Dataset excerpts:

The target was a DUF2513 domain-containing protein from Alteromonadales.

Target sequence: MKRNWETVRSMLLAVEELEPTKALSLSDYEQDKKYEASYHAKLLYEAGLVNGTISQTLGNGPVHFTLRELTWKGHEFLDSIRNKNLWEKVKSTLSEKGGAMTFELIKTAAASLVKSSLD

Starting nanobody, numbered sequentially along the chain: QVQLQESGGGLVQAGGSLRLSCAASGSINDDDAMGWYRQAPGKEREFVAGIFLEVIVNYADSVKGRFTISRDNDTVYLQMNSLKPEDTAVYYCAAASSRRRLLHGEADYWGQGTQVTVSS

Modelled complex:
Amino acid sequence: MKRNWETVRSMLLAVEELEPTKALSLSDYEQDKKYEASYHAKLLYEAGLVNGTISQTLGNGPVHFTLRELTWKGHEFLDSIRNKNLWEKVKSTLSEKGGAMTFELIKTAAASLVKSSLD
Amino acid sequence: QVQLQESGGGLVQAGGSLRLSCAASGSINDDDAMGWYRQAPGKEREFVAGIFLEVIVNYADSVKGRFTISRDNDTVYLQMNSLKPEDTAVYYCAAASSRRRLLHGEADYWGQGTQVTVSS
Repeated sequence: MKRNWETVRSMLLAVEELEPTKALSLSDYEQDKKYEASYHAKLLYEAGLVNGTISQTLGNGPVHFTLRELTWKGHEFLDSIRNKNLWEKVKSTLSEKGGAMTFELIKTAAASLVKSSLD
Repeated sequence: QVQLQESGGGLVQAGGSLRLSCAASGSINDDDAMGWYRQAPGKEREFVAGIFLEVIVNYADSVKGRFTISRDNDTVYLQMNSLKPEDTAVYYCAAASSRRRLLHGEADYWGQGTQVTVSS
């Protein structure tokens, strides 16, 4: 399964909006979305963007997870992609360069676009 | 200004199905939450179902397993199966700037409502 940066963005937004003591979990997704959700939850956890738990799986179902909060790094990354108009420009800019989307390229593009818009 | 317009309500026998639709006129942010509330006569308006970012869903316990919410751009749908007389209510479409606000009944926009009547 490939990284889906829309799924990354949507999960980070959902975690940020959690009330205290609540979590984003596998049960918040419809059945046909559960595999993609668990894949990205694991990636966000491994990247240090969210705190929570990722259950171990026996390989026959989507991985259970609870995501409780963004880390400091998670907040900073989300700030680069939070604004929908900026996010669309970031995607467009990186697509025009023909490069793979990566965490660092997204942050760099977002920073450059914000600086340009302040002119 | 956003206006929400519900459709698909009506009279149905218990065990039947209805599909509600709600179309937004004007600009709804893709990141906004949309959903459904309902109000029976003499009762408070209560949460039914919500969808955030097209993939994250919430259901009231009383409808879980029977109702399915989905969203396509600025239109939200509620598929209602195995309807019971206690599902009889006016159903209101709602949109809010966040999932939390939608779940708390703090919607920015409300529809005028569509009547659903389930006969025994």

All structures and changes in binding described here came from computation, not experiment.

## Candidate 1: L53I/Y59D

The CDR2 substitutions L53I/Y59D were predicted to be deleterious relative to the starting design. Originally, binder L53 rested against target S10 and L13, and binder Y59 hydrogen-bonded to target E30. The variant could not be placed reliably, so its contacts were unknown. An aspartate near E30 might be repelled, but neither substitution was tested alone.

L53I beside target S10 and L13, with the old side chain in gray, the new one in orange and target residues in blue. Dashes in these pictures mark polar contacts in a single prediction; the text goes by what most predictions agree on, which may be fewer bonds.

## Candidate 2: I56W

§ Exercise details
Report each line of the records that holds the word "acid".

§ Expected answer
Amino acid sequence: MKRNWETVRSMLLAVEELEPTKALSLSDYEQDKKYEASYHAKLLYEAGLVNGTISQTLGNGPVHFTLRELTWKGHEFLDSIRNKNLWEKVKSTLSEKGGAMTFELIKTAAASLVKSSLD
Amino acid sequence: QVQLQESGGGLVQAGGSLRLSCAASGSINDDDAMGWYRQAPGKEREFVAGIFLEVIVNYADSVKGRFTISRDNDTVYLQMNSLKPEDTAVYYCAAASSRRRLLHGEADYWGQGTQVTVSS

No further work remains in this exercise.